Entre as principais críticas da categoria está a definição de uma taxa mínima de entrega de R$ 8,50, um valor extremamente baixo, o movimento defende piso de R$ 10 por entrega. Outro ponto de rejeição é a forma como o projeto classifica motoristas e entregadores como “trabalhadores autônomos plataformizados”, sem vínculo empregatício com as empresas, o que, na avaliação de entidades e lideranças dos entregadores, favorece as plataformas e mantém a precarização das relações de trabalho.
Em São Paulo, a paralisação reuniu cerca de 1.500 manifestantes na praça Charles Miller, em frente ao estádio do Pacaembu, também houve bloqueios de vias e denúncias de jornadas exaustivas, taxas elevadas cobradas pelos aplicativos e monitoramento permanente por algoritmos.
Entre outras demandas, a pauta do movimento propõe ainda seguro para acidentes pessoais, recebimento integral de gorjetas, direito de recusa de tarefas sem penalidade e criação de pontos de apoio com banheiros, refeitórios e áreas de descanso. Porém a questão central é a superexploração imposta pelas plataformas, que seguem lucrando às custas da insegurança, do desgaste físico e da ausência de direitos plenos para quem trabalha.

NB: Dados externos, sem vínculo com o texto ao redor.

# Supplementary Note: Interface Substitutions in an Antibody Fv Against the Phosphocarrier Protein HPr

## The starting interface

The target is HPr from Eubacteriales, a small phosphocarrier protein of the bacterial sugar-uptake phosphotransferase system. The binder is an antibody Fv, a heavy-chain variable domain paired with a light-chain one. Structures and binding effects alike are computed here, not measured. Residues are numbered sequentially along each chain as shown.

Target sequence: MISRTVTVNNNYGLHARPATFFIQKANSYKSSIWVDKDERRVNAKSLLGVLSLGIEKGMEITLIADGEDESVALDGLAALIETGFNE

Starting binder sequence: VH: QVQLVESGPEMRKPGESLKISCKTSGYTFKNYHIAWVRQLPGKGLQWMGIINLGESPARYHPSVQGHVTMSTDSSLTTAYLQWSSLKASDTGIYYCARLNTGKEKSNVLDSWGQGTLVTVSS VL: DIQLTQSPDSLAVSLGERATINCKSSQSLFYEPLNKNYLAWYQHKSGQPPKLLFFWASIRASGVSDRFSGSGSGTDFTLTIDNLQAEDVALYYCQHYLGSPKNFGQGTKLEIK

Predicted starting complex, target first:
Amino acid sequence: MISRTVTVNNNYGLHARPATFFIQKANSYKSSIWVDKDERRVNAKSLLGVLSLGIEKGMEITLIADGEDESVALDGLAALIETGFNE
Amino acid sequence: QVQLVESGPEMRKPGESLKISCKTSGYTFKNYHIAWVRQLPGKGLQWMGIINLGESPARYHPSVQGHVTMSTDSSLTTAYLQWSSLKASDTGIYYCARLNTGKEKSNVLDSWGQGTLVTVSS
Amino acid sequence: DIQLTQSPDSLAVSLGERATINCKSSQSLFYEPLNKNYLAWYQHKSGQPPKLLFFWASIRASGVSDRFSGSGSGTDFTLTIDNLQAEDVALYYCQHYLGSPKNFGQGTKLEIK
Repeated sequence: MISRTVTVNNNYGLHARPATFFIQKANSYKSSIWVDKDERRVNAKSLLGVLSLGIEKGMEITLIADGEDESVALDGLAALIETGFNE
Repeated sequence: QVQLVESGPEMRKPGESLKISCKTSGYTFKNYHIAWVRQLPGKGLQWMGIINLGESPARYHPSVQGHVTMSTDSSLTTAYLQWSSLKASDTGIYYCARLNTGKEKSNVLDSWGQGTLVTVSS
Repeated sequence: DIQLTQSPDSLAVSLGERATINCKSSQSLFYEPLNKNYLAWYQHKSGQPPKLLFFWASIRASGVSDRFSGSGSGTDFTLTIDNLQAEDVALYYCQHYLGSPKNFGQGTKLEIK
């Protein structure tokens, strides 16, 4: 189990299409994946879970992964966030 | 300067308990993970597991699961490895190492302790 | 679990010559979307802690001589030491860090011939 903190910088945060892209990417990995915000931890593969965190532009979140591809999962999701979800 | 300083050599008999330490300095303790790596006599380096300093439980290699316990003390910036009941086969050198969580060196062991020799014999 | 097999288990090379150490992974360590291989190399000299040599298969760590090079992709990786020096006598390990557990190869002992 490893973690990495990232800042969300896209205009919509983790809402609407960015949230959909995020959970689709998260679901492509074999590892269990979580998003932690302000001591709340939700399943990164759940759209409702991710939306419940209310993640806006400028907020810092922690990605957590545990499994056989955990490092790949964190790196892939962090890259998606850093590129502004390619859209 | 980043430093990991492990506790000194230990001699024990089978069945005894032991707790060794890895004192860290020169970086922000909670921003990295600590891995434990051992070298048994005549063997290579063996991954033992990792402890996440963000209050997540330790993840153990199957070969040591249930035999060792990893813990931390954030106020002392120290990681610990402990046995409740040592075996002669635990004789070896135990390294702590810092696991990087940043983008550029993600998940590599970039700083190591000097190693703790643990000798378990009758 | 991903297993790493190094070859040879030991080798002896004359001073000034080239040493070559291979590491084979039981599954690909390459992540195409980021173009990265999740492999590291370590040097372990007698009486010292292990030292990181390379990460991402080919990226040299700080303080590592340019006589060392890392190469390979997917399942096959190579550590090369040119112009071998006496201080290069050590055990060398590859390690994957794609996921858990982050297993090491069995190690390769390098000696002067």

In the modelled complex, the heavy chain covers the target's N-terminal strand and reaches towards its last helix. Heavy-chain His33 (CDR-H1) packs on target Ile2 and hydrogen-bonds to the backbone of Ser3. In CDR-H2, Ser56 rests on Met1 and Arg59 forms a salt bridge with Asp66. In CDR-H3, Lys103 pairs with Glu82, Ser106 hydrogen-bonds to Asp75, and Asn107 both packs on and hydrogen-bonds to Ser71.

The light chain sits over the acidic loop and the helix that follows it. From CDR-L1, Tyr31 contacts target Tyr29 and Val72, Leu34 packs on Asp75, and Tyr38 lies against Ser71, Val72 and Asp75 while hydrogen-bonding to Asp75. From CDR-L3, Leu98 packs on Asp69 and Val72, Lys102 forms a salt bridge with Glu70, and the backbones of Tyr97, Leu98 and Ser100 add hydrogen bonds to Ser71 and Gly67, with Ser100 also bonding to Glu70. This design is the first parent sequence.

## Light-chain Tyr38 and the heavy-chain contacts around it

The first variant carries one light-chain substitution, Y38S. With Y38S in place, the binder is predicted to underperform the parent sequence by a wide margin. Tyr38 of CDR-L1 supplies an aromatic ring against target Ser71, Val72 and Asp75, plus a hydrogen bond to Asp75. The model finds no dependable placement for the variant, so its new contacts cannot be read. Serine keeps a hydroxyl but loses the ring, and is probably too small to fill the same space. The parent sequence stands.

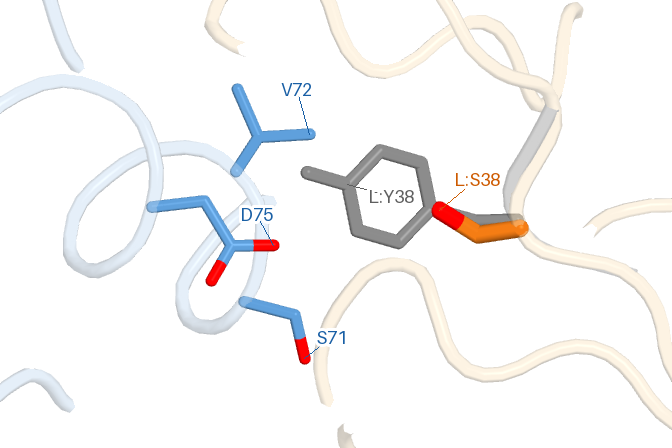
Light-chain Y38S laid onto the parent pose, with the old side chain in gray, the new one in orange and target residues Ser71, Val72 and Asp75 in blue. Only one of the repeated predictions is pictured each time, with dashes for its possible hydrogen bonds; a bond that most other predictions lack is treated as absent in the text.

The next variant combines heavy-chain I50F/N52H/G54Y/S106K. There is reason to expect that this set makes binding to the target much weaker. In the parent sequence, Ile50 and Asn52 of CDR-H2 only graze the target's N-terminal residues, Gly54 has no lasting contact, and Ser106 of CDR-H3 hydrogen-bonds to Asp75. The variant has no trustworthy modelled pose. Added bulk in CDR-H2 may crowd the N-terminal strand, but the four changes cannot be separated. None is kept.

A mobilização desta terça reforça que a regulamentação do trabalho por aplicativo segue sendo terreno de intensa disputa. De um lado, empresas e setores do Congresso buscam consolidar um modelo que preserve a lógica da intermediação e da retirada de responsabilidades. De outro, motoristas e entregadores seguem nas ruas para exigir direitos, proteção social e o reconhecimento de que não há inovação possível que justifique a precarização da vida.
Para a Intersindical, a regulamentação do trabalho por aplicativos deve partir de um princípio inegociável: ampliar direitos e enfrentar a superexploração imposta pelas plataformas, e não legalizar a precarização. Também afirma que é necessário regular a própria operação das empresas, com transparência sobre os algoritmos, limites às taxas cobradas e mecanismos de controle público, porque a tecnologia não pode servir de desculpa para aprofundar a exploração da classe trabalhadora.